[Given records]:
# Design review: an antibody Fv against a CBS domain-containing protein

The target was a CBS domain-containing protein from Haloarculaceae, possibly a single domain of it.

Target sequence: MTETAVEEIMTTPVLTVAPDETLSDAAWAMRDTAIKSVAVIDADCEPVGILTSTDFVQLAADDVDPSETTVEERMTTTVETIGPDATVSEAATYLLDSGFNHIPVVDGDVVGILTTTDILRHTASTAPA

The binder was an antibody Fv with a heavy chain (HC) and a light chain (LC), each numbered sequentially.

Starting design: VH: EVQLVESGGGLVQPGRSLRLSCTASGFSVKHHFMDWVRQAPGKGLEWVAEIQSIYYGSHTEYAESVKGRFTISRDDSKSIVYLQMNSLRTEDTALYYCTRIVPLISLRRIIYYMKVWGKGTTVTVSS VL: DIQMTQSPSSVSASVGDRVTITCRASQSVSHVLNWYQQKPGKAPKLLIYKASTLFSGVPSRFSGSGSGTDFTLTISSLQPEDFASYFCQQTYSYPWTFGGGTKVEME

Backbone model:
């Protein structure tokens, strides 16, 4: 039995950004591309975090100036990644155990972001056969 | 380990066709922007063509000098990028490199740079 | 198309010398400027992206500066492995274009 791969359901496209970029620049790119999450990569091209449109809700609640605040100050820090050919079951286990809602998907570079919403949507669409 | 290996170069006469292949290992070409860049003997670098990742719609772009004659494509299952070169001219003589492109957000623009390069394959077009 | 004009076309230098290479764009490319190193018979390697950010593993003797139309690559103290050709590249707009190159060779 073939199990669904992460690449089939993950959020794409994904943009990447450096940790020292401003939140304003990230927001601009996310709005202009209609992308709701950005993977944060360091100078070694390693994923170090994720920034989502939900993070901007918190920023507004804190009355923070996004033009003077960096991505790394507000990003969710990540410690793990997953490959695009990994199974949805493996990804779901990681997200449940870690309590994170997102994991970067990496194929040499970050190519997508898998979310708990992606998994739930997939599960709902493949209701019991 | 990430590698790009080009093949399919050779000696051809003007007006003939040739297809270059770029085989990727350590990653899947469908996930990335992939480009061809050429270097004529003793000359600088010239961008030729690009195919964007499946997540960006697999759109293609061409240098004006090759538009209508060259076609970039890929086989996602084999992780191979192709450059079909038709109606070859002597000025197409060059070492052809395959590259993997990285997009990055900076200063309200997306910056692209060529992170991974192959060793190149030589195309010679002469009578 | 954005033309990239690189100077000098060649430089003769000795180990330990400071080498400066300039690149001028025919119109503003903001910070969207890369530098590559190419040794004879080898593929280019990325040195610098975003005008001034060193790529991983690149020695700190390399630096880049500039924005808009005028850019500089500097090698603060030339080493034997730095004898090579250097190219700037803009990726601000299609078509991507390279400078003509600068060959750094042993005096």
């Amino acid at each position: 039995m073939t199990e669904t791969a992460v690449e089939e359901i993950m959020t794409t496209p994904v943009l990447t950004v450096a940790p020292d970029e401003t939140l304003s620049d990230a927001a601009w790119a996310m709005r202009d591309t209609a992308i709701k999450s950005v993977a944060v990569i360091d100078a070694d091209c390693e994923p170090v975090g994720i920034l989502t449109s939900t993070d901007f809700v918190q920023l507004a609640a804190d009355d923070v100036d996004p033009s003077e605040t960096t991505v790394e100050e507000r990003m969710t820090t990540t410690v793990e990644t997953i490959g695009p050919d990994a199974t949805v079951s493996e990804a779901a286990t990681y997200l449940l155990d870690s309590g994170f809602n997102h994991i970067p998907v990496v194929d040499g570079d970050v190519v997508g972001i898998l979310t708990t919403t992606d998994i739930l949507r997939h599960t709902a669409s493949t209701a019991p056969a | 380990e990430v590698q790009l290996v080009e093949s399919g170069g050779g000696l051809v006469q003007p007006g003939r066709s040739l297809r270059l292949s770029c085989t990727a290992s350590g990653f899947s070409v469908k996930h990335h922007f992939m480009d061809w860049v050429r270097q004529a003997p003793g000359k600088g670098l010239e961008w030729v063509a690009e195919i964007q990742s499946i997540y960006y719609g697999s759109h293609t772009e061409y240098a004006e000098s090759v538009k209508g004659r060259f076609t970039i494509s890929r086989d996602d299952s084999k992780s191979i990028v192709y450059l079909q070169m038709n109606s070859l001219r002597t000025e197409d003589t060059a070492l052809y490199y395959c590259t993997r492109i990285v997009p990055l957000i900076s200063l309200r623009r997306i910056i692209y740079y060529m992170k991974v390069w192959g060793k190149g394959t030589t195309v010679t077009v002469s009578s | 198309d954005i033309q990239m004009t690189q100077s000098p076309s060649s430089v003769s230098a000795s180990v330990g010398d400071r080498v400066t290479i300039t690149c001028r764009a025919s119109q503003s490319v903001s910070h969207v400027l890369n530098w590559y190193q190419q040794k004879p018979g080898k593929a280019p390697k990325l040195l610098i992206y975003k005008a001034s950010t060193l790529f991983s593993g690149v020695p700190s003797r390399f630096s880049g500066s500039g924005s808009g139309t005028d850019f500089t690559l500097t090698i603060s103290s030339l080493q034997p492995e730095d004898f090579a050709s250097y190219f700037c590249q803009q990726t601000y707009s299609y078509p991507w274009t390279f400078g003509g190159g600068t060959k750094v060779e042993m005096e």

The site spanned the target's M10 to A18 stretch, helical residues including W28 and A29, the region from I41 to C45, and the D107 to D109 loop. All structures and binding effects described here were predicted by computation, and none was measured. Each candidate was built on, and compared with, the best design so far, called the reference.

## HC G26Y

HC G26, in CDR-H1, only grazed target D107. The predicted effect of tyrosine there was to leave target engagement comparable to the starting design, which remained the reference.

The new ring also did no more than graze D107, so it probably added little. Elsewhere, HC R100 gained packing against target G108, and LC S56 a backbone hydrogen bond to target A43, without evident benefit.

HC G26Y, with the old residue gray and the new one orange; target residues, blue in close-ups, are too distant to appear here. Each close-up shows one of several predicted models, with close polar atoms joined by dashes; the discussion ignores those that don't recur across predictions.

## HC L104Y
...
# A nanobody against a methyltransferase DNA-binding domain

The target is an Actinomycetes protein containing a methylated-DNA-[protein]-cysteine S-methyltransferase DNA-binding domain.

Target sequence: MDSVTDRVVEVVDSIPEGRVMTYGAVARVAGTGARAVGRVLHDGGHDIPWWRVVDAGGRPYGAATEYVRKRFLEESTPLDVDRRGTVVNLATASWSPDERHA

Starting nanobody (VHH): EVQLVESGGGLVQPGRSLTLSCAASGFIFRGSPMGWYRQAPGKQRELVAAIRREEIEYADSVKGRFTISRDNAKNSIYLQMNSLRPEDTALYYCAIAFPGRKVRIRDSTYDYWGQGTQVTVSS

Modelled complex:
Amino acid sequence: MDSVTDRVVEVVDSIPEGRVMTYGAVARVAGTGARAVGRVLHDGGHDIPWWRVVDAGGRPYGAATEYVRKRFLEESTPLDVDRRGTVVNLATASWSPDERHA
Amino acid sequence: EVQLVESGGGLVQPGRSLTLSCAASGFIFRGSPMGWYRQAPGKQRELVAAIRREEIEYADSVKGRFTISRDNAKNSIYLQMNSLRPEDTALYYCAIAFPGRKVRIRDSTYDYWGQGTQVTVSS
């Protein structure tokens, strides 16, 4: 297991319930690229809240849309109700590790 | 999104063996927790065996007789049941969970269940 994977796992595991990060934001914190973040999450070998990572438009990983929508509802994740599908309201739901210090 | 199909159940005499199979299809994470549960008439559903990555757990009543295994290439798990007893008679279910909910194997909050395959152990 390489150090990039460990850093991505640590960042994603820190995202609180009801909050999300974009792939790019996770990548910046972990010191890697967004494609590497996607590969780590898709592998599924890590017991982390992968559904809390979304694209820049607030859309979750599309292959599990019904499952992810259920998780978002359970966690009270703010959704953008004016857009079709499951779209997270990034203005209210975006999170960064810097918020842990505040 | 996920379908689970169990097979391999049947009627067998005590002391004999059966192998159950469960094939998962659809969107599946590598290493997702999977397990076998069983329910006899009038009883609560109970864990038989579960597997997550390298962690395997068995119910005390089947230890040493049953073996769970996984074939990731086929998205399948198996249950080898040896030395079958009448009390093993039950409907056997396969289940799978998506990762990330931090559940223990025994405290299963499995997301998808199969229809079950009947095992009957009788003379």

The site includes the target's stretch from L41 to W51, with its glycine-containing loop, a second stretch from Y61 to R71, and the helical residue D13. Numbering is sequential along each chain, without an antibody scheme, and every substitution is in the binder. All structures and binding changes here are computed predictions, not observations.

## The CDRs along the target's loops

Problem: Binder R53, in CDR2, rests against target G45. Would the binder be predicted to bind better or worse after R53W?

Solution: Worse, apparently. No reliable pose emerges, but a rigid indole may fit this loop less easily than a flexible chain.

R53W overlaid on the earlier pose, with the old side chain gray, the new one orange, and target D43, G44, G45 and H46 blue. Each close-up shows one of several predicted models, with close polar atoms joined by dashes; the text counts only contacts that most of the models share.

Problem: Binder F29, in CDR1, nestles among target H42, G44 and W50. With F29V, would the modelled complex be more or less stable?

[Task to complete]: Proceeding from the line containing "The site spanned" through the line containing "## HC L104Y", transcribe the lines above exactly, both end lines included.

[Problem solution]:
The site spanned the target's M10 to A18 stretch, helical residues including W28 and A29, the region from I41 to C45, and the D107 to D109 loop. All structures and binding effects described here were predicted by computation, and none was measured. Each candidate was built on, and compared with, the best design so far, called the reference.

## HC G26Y

HC G26, in CDR-H1, only grazed target D107. The predicted effect of tyrosine there was to leave target engagement comparable to the starting design, which remained the reference.

The new ring also did no more than graze D107, so it probably added little. Elsewhere, HC R100 gained packing against target G108, and LC S56 a backbone hydrogen bond to target A43, without evident benefit.

HC G26Y, with the old residue gray and the new one orange; target residues, blue in close-ups, are too distant to appear here. Each close-up shows one of several predicted models, with close polar atoms joined by dashes; the discussion ignores those that don't recur across predictions.

## HC L104Y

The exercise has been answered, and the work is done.